> YOUR GOAL: From the entries below, please gather each line containing the string "DIQMTQSPSSLSASVGDRVTITCQASQDIDDDFNWYQQKPGKAPKLLIYDADNLQTGVPSRFSGSGSGTDFTFTISSLQPEDIATYFCQHYYDAPKAFGGGTKVEIK".

(Data extracted from a collection)
========================================
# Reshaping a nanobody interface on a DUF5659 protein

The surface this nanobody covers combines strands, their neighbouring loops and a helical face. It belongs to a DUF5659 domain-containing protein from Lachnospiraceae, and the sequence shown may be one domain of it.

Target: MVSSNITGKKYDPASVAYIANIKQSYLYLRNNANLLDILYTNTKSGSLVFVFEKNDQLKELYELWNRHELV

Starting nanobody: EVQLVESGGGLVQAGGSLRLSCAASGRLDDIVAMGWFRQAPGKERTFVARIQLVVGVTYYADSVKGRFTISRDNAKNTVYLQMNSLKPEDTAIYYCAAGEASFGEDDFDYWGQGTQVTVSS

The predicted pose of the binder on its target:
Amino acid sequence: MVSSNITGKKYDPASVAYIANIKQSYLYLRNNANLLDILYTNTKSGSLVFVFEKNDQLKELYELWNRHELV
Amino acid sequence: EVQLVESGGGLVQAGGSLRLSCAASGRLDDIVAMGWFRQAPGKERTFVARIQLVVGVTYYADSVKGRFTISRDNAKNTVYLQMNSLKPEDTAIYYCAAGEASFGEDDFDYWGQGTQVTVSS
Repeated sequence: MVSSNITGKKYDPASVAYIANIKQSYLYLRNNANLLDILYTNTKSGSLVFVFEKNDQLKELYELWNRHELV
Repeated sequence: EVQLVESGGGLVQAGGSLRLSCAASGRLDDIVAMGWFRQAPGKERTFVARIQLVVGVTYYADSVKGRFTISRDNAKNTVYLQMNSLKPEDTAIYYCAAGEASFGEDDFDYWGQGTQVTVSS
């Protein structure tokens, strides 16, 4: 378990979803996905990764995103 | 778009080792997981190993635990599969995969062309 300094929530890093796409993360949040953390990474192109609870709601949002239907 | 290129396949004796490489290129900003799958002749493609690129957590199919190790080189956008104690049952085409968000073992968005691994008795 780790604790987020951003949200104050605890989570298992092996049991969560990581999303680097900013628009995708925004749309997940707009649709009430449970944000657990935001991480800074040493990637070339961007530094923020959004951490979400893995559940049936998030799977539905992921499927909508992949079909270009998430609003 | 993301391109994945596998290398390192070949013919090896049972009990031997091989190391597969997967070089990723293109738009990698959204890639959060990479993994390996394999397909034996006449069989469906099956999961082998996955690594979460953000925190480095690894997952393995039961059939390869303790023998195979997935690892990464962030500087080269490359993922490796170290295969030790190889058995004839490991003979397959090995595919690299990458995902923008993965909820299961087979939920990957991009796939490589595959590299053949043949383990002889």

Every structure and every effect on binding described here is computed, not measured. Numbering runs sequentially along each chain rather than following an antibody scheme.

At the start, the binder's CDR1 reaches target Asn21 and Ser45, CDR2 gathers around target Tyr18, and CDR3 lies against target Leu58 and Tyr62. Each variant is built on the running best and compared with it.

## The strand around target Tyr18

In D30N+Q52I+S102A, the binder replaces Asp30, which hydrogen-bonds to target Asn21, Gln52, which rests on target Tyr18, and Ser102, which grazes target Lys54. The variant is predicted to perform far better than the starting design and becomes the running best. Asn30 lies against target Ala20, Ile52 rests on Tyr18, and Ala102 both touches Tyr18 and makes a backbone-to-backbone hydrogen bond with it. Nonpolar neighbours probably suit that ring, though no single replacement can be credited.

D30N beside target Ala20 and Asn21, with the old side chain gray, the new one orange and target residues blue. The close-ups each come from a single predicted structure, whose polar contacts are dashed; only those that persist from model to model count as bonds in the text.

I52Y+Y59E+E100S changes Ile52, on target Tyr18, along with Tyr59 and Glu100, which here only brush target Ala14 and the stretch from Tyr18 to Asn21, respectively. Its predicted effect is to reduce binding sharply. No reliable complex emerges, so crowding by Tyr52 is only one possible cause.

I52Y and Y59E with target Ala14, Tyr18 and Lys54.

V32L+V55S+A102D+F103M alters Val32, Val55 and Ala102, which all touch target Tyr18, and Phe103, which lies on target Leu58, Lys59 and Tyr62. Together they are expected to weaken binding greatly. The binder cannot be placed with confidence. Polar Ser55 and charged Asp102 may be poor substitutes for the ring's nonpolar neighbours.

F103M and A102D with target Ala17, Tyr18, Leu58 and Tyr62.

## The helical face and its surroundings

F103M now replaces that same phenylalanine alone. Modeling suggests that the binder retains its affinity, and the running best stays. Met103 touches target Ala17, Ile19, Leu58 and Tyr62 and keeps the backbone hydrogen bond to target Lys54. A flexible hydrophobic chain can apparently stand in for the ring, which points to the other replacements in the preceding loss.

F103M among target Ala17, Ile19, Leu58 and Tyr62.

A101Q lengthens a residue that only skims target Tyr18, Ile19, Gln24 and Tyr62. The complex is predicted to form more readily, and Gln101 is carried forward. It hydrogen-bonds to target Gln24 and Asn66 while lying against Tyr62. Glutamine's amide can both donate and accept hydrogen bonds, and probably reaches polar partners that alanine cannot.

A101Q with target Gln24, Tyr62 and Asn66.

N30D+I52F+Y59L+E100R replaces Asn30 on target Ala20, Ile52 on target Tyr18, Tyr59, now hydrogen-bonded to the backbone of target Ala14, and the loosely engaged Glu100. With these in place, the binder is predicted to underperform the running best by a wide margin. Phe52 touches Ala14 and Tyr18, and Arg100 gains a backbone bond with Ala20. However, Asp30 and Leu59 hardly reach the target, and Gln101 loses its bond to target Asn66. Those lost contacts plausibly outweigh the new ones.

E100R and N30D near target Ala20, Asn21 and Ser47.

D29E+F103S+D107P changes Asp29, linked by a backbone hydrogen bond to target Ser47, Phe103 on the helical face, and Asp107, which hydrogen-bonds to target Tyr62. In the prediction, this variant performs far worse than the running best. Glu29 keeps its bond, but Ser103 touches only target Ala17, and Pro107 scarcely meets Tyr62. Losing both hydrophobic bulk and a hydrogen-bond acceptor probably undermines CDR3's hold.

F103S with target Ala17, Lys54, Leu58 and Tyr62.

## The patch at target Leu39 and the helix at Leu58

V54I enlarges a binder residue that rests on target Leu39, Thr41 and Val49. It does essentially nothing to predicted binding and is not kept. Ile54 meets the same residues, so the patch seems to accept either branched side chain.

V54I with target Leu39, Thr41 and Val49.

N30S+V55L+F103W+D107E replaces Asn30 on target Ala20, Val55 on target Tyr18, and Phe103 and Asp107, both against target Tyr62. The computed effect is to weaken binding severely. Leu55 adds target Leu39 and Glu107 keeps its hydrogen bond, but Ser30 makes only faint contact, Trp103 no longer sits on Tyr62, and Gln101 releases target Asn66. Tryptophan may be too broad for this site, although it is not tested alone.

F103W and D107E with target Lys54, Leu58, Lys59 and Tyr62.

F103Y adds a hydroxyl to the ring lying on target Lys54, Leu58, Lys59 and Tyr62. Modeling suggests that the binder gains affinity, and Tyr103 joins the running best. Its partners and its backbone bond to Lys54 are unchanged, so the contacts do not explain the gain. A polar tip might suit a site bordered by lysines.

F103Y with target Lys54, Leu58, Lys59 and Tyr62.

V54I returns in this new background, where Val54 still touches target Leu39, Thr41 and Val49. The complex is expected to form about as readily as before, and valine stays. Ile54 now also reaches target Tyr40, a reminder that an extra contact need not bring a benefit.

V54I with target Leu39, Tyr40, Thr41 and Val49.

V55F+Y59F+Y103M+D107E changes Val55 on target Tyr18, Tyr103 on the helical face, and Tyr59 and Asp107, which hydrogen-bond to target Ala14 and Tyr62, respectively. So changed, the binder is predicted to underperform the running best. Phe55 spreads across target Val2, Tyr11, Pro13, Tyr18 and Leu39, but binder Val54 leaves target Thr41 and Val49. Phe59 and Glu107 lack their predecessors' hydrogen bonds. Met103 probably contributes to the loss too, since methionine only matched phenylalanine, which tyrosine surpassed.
========================================
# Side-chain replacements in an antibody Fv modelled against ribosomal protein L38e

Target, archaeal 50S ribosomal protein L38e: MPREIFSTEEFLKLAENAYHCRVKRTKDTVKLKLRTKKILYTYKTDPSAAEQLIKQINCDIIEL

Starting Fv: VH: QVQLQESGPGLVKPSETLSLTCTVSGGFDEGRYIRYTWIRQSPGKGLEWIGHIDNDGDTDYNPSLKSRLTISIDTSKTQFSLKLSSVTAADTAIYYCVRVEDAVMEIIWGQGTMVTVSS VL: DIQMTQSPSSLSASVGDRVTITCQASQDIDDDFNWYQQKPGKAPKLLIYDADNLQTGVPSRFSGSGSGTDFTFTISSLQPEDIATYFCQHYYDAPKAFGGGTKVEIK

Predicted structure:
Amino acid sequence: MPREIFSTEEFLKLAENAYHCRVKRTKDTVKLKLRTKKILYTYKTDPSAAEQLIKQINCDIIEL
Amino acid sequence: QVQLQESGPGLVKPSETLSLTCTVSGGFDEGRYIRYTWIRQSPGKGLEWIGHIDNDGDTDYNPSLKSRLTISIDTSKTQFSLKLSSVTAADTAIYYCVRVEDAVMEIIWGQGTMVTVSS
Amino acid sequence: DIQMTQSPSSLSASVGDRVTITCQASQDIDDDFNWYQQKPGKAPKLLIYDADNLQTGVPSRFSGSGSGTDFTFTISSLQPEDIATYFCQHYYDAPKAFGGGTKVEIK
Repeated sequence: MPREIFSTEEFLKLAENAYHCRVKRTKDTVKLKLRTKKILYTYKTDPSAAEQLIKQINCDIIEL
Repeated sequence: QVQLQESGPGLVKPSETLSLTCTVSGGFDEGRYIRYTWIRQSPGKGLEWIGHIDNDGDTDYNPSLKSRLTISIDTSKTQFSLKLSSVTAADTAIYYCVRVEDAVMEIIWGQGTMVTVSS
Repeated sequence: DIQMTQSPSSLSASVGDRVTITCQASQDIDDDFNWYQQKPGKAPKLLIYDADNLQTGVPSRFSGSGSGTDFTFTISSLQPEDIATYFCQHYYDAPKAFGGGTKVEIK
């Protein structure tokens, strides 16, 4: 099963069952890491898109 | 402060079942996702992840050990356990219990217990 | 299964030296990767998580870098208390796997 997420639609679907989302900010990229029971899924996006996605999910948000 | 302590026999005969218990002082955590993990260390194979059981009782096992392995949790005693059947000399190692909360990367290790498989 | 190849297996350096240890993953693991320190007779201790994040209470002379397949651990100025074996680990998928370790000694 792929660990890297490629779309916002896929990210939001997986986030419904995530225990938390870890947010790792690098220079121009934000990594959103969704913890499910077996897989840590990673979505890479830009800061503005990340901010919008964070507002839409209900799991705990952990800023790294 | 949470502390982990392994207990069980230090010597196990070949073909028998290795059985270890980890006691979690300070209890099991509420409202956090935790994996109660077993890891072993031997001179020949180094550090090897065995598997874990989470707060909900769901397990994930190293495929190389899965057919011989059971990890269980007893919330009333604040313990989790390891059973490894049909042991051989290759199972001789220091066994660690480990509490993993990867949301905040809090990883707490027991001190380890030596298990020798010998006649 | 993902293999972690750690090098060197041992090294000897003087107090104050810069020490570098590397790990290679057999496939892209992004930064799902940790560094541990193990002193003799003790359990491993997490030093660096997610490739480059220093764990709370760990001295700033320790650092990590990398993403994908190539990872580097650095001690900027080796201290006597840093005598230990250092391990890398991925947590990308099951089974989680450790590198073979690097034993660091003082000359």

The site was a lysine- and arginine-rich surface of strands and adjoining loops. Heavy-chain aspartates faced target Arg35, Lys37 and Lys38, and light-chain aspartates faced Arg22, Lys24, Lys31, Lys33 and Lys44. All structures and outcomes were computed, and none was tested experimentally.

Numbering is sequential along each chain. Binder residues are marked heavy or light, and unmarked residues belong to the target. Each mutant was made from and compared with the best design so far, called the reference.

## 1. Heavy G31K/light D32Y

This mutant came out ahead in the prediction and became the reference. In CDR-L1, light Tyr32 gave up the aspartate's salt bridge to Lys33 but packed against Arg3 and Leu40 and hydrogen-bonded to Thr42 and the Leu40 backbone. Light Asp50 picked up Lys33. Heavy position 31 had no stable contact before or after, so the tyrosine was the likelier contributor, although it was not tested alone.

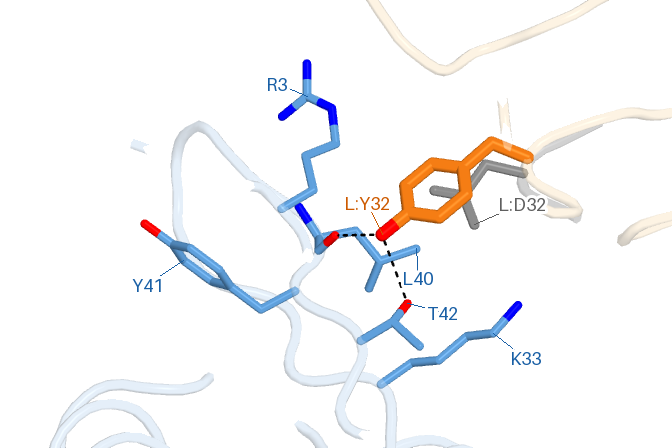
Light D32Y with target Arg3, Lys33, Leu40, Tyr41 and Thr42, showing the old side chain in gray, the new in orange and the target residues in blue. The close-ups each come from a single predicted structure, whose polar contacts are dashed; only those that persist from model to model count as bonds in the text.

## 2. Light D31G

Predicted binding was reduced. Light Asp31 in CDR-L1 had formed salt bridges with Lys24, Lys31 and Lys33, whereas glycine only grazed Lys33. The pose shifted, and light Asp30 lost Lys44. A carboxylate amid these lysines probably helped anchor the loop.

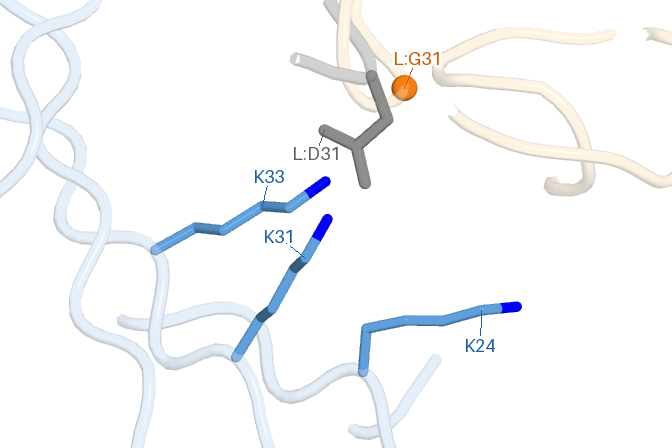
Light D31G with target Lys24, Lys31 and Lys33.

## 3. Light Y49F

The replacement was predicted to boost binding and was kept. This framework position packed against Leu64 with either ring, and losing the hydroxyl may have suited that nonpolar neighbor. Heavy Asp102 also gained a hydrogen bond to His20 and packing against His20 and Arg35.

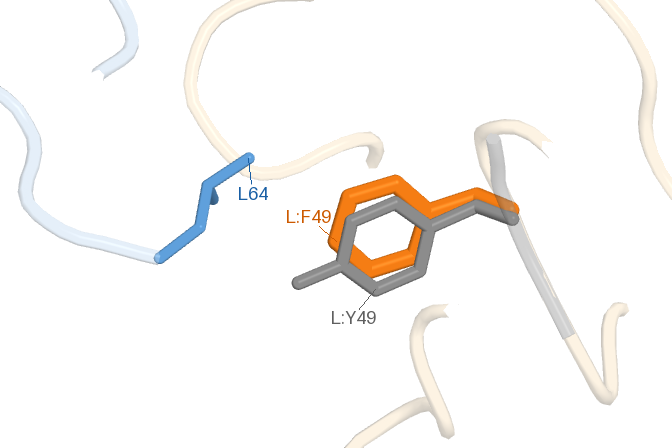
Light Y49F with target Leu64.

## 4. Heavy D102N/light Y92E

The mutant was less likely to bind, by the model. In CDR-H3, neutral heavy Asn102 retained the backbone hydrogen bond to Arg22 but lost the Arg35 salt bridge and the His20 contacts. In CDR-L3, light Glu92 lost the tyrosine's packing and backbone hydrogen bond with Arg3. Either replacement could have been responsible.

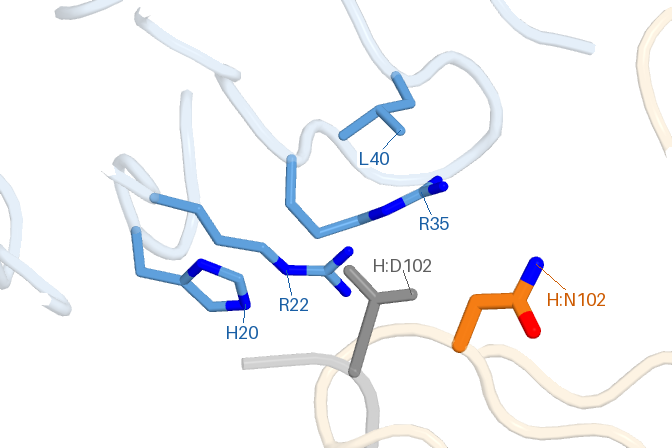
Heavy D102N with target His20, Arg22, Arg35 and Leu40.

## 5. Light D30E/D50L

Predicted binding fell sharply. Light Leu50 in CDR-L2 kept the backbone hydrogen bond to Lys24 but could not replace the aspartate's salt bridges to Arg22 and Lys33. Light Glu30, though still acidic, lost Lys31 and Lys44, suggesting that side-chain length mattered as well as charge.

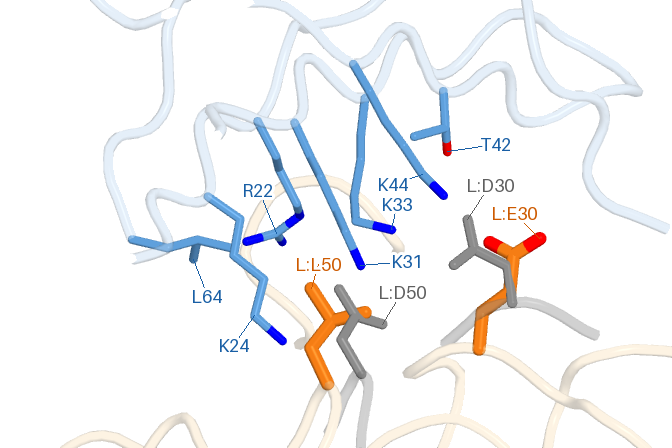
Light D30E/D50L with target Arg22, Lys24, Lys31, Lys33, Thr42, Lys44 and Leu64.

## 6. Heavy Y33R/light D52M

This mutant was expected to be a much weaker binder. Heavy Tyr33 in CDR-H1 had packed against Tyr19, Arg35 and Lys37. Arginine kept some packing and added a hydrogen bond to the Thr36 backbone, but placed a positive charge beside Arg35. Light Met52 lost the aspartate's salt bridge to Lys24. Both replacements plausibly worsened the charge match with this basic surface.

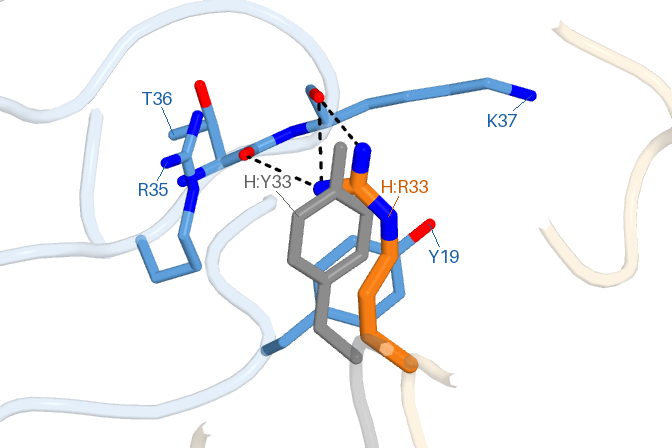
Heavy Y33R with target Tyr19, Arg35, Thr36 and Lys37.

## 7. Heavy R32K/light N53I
========================================
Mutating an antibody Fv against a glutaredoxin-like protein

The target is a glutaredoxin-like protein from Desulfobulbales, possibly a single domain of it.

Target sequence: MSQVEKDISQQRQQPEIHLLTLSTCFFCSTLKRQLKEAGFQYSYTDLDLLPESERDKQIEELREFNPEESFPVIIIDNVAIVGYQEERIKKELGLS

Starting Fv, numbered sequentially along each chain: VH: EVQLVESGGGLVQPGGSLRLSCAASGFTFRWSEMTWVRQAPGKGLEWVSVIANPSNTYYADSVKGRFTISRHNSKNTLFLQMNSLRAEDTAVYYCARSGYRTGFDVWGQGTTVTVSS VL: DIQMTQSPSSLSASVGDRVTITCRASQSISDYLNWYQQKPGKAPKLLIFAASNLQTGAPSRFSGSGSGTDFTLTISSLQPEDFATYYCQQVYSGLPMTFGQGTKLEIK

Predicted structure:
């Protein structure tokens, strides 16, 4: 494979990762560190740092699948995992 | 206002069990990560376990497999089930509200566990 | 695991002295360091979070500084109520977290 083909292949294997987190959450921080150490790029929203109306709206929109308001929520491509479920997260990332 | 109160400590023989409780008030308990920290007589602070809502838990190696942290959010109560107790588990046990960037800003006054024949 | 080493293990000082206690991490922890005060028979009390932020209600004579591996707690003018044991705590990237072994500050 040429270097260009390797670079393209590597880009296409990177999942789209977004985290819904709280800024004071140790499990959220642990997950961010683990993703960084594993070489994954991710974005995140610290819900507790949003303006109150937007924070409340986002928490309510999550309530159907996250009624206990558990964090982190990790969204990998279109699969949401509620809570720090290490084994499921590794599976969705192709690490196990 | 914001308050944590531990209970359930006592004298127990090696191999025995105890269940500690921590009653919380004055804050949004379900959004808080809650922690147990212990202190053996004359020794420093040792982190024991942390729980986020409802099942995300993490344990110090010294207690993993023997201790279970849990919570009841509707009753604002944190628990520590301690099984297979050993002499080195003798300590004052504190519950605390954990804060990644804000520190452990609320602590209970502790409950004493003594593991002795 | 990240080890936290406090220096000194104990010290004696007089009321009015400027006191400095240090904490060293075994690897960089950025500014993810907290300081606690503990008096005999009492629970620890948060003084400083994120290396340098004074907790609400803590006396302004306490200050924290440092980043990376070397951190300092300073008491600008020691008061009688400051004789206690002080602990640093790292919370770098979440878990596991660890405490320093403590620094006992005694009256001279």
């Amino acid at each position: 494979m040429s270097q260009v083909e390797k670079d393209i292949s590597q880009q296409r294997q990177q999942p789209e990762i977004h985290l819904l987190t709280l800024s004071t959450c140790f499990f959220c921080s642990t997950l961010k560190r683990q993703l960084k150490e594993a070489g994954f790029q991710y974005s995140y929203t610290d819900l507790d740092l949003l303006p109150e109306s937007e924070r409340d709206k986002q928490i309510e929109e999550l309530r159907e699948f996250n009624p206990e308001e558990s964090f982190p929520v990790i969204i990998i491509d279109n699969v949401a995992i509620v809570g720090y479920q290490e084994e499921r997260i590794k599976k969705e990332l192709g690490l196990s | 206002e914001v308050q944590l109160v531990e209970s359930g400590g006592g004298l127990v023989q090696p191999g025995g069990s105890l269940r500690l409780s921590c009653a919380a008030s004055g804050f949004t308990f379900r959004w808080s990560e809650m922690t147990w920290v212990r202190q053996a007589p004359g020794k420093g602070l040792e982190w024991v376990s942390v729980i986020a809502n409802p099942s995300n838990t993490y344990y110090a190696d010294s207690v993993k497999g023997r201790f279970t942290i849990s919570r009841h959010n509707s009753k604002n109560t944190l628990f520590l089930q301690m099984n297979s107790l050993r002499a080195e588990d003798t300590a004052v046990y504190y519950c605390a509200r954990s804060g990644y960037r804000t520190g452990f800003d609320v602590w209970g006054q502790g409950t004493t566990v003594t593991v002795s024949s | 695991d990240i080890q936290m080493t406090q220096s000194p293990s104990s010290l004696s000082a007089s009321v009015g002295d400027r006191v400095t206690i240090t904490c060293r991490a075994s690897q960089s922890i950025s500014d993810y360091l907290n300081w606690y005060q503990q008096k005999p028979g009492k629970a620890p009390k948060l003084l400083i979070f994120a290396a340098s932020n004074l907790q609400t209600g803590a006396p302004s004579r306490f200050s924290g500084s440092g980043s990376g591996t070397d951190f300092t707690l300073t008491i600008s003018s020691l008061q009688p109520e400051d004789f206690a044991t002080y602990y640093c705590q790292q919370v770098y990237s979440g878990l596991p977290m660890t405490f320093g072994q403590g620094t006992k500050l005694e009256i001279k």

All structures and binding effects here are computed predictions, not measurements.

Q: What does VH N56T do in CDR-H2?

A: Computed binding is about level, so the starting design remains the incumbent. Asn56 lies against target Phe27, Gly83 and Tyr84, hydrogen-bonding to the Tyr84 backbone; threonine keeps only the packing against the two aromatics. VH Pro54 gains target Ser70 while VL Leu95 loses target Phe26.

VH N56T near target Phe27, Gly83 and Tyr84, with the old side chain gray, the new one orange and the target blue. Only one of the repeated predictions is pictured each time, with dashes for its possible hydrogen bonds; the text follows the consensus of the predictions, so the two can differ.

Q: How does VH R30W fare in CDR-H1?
========================================
> PROBLEM SOLUTION:
Starting Fv: VH: QVQLQESGPGLVKPSETLSLTCTVSGGFDEGRYIRYTWIRQSPGKGLEWIGHIDNDGDTDYNPSLKSRLTISIDTSKTQFSLKLSSVTAADTAIYYCVRVEDAVMEIIWGQGTMVTVSS VL: DIQMTQSPSSLSASVGDRVTITCQASQDIDDDFNWYQQKPGKAPKLLIYDADNLQTGVPSRFSGSGSGTDFTFTISSLQPEDIATYFCQHYYDAPKAFGGGTKVEIK
Amino acid sequence: DIQMTQSPSSLSASVGDRVTITCQASQDIDDDFNWYQQKPGKAPKLLIYDADNLQTGVPSRFSGSGSGTDFTFTISSLQPEDIATYFCQHYYDAPKAFGGGTKVEIK
Repeated sequence: DIQMTQSPSSLSASVGDRVTITCQASQDIDDDFNWYQQKPGKAPKLLIYDADNLQTGVPSRFSGSGSGTDFTFTISSLQPEDIATYFCQHYYDAPKAFGGGTKVEIK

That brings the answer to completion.